By LabMedica International staff writers
Posted on 17 Apr 2026

Osteosarcoma is a rare but aggressive pediatric bone cancer where recurrence and metastasis remain difficult to detect early. More...

Imaging-based surveillance can miss small lesions and exposes children to repeated scans, while conventional liquid biopsies often struggle because tumors shed little circulating tumor DNA. Clinicians therefore face limited options for minimally invasive disease monitoring. New findings demonstrate that epigenetic signals in blood-derived DNA may correlate with disease status in osteosarcoma.

University of Chicago Medicine researchers and collaborators identified epigenetic patterns in fragments of circulating DNA that align with disease state in patients with osteosarcoma. The work, published in npj Precision Oncology, points to a potential blood-based approach for disease tracking. The investigators focused on chemical DNA modifications that regulate gene activity rather than mutation detection alone.

The method, called nano-hmC-seal, chemically labels DNA fragments bearing 5-hydroxymethylcytosine (5‑hmC) to enable genome-wide mapping of gene activity from cell-free DNA (cfDNA). By interrogating epigenetic patterns instead of relying solely on circulating tumor DNA (ctDNA), which is often scarce in osteosarcoma, the strategy provides information similar to RNA sequencing while using plasma DNA rather than tissue biopsies. This framework aims to capture disease-associated transcriptional activity through a minimally invasive blood draw.

In patient blood samples, the team confirmed low ctDNA levels yet observed detectable differences in 5‑hmC profiles across disease states. They defined a 136‑gene signature with elevated 5‑hmC in patients compared with healthy individuals, with many genes linked to bone biology and bone turnover. The signal appeared in patients with primary bone tumors and with bone metastases but was largely absent when metastases were confined to the lungs or lymph nodes, likely reflecting lower DNA shedding from small lesions.

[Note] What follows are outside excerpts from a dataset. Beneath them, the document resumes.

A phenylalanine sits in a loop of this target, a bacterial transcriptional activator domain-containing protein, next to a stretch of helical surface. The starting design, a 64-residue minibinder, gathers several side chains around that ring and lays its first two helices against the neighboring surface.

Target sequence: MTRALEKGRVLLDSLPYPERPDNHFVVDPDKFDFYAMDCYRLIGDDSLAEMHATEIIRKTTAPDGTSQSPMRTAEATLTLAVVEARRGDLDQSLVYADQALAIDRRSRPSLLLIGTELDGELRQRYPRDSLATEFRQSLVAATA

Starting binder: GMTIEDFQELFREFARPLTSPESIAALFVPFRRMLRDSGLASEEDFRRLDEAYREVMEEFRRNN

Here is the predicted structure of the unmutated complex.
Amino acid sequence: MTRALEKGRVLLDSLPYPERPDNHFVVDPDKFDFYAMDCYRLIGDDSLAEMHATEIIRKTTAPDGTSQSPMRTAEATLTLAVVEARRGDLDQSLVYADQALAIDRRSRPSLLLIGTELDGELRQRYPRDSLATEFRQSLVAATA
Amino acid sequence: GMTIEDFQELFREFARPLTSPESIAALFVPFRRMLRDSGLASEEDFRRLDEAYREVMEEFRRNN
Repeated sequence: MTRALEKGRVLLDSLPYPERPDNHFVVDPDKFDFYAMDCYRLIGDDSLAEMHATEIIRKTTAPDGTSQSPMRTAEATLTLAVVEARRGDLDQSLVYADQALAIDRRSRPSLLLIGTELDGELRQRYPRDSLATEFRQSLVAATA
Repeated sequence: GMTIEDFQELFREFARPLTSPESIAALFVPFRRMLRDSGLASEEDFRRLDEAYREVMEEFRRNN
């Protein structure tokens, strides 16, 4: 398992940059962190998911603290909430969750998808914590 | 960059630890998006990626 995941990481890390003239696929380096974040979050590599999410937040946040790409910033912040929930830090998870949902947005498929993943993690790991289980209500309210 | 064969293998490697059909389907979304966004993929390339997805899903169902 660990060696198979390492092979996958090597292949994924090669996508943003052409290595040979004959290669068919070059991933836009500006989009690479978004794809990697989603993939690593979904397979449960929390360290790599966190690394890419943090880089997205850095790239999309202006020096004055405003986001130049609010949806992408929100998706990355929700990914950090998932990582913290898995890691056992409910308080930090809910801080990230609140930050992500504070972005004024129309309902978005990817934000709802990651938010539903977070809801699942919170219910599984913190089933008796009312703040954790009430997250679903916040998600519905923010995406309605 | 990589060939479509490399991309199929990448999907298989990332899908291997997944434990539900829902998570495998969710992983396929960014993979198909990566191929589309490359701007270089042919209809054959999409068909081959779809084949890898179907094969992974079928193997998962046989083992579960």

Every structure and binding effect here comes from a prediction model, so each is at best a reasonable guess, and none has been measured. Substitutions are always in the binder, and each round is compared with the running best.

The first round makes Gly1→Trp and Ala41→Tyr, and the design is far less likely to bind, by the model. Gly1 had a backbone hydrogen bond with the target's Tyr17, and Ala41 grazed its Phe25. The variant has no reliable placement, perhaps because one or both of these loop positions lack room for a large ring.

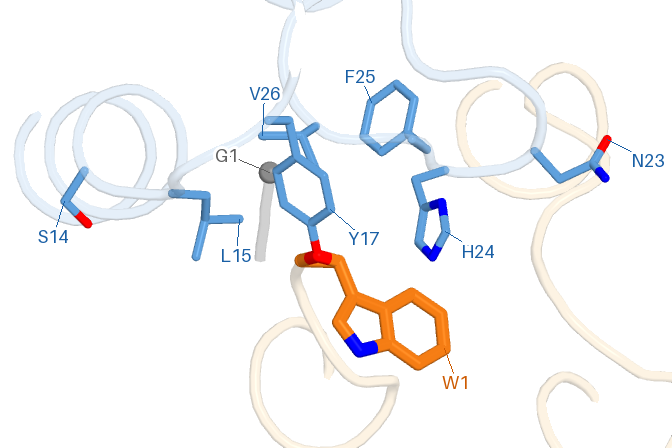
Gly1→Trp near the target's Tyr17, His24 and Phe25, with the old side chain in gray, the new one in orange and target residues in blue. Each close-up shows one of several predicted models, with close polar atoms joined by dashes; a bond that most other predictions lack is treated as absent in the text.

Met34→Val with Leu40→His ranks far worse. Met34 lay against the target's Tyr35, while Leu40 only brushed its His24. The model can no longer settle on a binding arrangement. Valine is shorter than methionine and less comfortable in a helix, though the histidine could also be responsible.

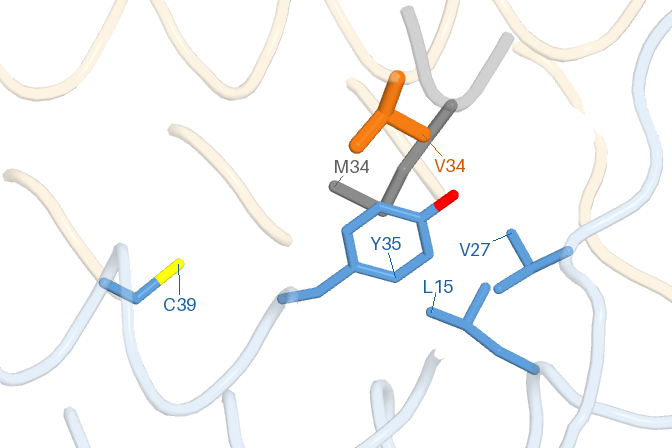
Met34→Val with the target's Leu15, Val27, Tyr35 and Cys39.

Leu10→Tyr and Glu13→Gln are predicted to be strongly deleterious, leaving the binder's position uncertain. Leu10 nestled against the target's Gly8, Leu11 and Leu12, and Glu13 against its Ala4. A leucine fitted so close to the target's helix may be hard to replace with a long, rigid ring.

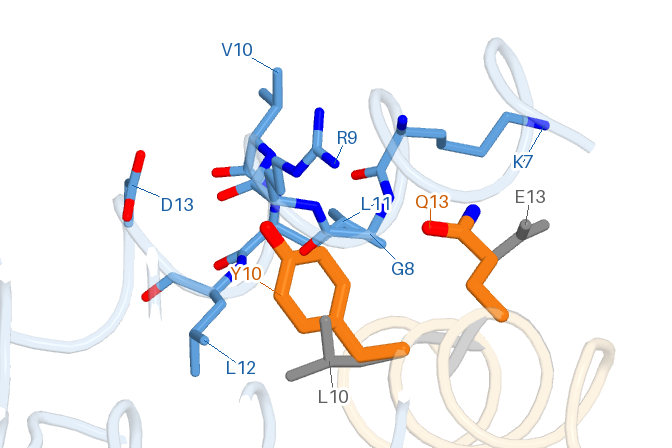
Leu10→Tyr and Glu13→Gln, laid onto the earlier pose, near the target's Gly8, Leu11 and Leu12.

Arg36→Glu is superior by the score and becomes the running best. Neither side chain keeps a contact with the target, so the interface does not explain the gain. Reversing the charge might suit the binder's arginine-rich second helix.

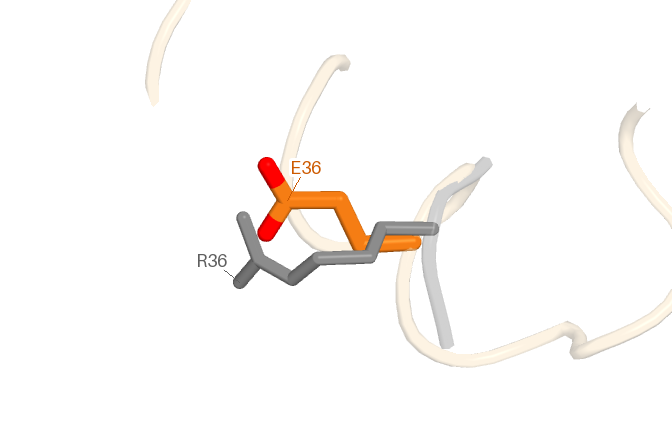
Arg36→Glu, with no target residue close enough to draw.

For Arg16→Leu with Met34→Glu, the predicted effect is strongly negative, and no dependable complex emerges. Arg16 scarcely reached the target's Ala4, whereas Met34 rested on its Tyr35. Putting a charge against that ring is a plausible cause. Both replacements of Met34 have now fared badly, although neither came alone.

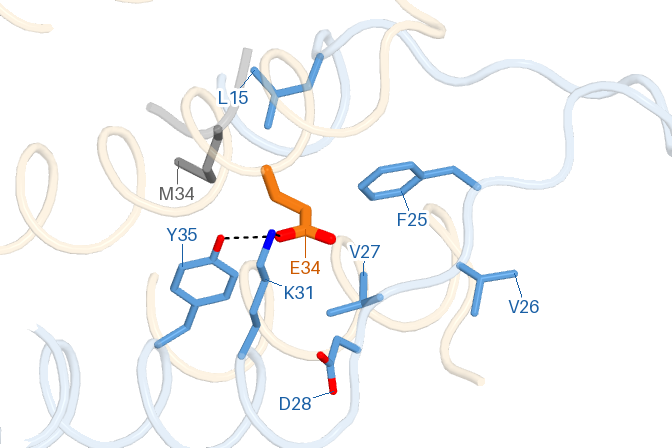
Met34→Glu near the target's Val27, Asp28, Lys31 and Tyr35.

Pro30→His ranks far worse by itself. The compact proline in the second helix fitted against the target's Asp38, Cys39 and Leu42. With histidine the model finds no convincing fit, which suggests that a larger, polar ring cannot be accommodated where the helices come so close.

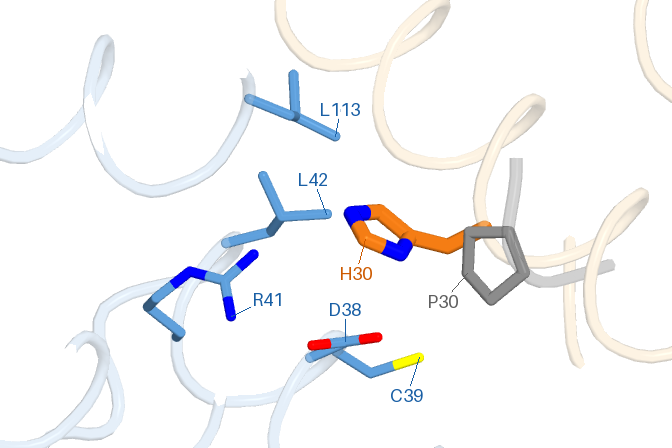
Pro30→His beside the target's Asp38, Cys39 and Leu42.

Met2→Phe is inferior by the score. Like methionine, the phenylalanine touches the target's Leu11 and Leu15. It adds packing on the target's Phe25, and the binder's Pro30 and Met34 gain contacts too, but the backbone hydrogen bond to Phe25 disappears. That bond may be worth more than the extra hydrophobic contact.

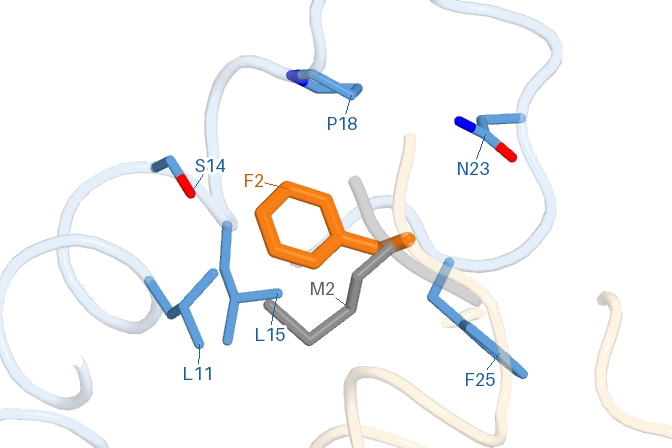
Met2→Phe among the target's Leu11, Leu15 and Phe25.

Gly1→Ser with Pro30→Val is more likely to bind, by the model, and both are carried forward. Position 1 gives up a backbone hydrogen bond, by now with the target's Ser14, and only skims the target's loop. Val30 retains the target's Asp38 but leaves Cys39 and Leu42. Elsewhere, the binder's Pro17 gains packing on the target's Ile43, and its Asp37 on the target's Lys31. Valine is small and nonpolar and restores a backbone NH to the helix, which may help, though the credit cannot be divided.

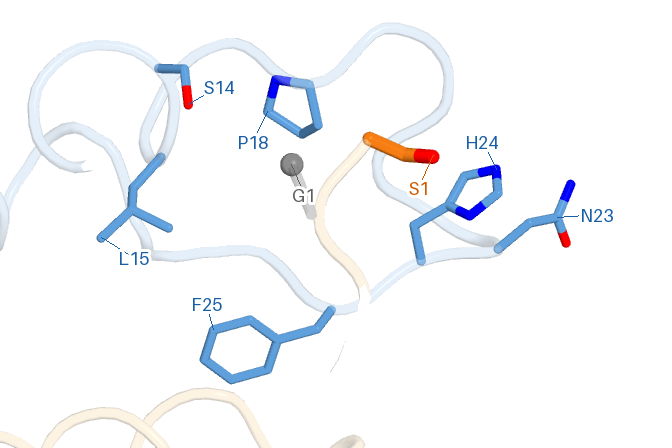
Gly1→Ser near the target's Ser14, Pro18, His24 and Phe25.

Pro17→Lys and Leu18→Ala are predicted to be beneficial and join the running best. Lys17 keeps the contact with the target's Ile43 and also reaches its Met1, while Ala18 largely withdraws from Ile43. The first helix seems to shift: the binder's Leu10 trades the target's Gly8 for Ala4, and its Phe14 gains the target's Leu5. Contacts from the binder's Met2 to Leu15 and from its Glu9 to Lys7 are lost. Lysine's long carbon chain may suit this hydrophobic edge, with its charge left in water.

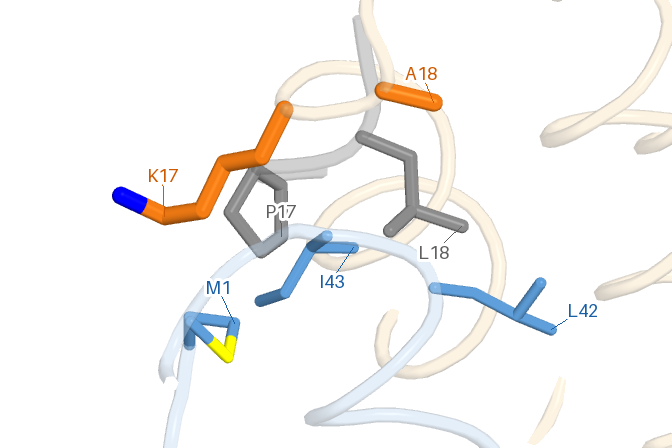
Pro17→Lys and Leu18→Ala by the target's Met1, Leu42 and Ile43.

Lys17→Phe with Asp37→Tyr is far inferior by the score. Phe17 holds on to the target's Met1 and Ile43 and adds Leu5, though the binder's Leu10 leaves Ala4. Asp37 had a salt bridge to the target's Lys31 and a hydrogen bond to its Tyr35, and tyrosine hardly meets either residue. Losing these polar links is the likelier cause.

The study was relatively small and designed primarily to test feasibility. According to the authors, larger studies are needed to confirm these findings, evaluate whether cfDNA 5‑hmC profiling can complement existing approaches to tumor DNA detection, and determine its potential to guide treatment decisions or identify relapse earlier. 

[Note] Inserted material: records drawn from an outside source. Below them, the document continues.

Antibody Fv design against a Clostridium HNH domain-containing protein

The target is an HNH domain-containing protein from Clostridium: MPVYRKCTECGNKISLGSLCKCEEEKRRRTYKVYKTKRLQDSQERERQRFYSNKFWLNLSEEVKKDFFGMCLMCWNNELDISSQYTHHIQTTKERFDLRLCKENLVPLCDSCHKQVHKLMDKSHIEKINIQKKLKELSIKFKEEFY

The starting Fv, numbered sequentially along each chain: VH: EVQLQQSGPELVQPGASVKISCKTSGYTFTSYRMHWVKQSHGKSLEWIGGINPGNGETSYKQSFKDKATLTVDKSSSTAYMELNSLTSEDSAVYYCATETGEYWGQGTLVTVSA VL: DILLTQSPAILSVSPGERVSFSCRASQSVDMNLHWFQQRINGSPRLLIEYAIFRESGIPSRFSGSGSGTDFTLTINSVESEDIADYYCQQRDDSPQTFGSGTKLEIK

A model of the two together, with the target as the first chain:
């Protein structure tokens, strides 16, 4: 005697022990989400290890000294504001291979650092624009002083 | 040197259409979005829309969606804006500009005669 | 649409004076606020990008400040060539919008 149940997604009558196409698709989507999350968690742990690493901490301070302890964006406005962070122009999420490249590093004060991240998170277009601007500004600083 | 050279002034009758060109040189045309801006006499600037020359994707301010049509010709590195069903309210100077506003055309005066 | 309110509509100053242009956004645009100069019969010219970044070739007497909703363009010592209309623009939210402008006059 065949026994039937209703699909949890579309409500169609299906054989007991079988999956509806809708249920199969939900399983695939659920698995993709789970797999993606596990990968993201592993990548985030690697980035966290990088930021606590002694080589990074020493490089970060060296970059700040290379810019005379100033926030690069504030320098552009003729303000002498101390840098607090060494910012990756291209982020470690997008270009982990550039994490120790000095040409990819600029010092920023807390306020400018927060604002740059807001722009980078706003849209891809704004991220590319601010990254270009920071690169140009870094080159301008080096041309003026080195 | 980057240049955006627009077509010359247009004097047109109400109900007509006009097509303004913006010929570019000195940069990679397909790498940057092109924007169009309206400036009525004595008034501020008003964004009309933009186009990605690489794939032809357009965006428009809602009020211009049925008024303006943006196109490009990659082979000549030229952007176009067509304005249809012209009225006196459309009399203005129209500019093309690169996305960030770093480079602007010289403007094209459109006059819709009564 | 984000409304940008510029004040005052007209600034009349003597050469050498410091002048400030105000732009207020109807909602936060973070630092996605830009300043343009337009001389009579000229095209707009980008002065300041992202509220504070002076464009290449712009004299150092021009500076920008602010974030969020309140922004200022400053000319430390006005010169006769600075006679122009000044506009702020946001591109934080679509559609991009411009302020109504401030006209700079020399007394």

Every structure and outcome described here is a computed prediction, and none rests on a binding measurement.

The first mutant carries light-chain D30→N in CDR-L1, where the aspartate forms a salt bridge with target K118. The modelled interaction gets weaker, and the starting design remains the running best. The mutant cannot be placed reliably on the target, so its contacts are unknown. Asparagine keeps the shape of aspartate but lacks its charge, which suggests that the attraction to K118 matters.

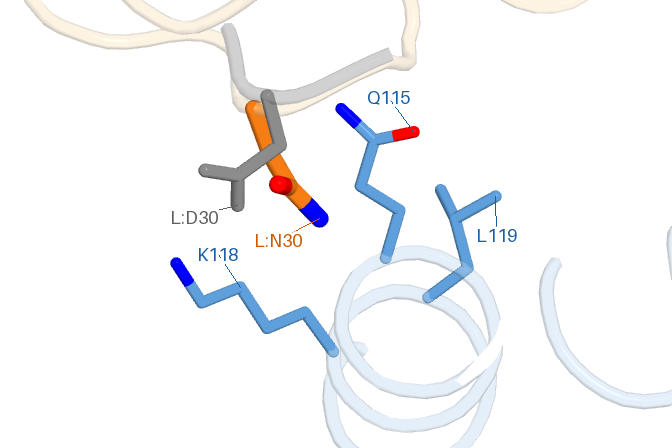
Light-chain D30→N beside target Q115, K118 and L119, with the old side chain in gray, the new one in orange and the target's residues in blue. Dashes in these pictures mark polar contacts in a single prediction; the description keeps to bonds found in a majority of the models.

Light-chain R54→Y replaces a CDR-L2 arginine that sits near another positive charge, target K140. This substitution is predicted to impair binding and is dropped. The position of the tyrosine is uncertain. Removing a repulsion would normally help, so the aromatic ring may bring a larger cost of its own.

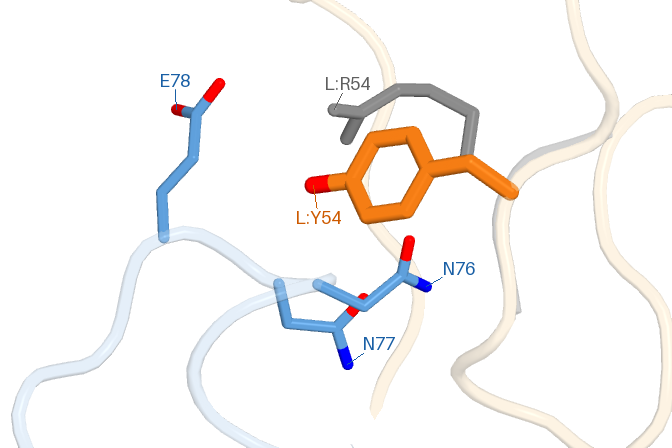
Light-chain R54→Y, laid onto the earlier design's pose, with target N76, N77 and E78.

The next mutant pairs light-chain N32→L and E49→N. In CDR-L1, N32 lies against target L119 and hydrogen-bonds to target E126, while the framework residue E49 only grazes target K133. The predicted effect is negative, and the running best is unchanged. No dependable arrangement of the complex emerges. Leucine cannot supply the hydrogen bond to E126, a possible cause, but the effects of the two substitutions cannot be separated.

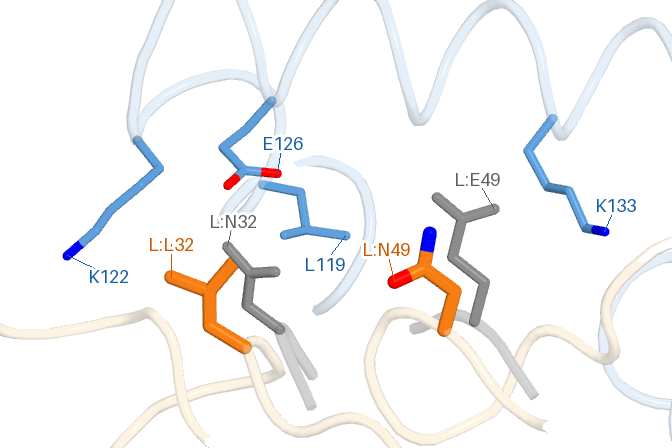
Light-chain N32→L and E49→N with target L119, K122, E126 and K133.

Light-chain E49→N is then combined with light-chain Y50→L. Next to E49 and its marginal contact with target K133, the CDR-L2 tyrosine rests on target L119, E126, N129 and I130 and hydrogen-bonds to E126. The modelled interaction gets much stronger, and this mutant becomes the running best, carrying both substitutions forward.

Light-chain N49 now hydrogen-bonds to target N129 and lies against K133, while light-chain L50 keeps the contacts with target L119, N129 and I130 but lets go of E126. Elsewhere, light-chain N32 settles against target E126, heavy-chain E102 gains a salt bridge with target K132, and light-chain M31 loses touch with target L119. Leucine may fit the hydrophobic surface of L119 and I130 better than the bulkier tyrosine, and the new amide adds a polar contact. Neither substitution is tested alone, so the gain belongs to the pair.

“Liquid biopsy technologies have transformed cancer care across many cancer types in recent years, but translating these advances to rare cancers like osteosarcoma has remained a significant challenge,” said first author Evan Neczypor, MD, Internal Medicine Resident at UChicago Medicine.

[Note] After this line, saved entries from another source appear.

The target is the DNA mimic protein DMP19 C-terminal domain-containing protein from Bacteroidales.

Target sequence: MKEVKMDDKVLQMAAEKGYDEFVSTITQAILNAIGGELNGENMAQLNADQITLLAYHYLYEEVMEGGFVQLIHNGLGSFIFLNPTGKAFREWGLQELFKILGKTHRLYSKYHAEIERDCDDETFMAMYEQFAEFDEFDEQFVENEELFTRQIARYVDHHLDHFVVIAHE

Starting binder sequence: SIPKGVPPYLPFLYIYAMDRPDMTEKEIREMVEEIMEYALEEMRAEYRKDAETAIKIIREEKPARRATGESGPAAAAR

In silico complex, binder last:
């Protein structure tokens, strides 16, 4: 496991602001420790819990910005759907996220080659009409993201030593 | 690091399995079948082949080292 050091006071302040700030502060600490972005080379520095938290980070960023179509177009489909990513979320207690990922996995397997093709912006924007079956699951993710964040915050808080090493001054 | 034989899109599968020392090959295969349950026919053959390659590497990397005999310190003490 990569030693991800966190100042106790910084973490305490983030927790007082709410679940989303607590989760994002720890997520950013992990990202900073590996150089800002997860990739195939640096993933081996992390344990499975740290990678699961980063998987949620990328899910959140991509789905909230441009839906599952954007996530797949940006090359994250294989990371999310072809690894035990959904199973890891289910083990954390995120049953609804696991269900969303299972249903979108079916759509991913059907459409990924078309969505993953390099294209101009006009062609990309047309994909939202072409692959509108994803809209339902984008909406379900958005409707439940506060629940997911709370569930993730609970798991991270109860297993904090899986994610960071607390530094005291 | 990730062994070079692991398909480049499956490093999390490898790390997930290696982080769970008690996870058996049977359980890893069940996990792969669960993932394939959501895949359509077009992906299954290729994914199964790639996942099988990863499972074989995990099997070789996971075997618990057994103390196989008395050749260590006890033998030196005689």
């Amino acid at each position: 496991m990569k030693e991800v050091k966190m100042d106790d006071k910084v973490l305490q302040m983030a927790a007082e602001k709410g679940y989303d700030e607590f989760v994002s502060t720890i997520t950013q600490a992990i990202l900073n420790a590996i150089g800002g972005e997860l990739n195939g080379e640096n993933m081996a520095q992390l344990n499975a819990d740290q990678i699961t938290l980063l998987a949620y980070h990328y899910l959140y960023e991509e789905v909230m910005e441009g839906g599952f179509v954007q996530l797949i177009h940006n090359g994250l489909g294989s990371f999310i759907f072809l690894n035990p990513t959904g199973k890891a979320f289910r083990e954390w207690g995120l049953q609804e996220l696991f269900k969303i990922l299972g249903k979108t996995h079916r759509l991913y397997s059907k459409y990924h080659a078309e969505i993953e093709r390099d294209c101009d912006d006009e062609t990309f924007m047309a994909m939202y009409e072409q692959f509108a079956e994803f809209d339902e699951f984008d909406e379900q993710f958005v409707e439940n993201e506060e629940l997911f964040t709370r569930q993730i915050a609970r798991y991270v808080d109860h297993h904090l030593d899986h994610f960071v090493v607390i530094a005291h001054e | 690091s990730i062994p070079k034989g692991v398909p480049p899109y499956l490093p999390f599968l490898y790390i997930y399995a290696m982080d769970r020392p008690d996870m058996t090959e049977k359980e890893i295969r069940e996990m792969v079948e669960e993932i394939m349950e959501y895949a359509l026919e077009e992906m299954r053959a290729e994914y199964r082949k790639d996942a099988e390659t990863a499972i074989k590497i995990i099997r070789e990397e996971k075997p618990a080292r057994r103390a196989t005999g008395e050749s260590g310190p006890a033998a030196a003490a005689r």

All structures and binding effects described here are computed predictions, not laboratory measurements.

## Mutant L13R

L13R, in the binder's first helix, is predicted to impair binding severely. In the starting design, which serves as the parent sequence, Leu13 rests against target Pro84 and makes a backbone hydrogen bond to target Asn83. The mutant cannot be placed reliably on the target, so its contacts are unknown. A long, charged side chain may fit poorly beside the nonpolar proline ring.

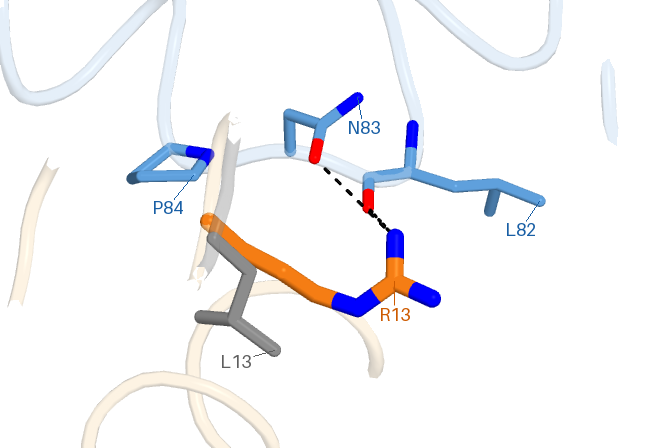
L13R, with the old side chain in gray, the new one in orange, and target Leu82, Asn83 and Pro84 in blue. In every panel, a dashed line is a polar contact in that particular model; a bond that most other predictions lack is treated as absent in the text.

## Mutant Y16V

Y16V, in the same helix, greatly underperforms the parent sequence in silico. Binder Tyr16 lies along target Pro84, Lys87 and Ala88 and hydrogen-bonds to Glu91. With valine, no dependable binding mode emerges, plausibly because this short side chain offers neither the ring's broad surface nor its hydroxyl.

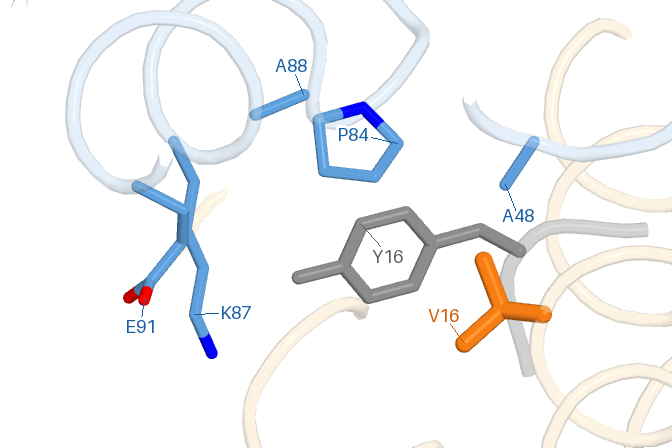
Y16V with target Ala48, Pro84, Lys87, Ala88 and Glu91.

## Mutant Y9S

“We were able to find differences in the hydroxymethylcytosine patterns in cfDNA between patients who had different disease state," said Mark Applebaum, MD, Associate Professor of Pediatrics at UChicago Medicine and senior author of the study. "If we can combine this approach with other techniques for analyzing circulating DNA, it could open up new opportunities to monitor patients and better understand how their disease is changing over time,”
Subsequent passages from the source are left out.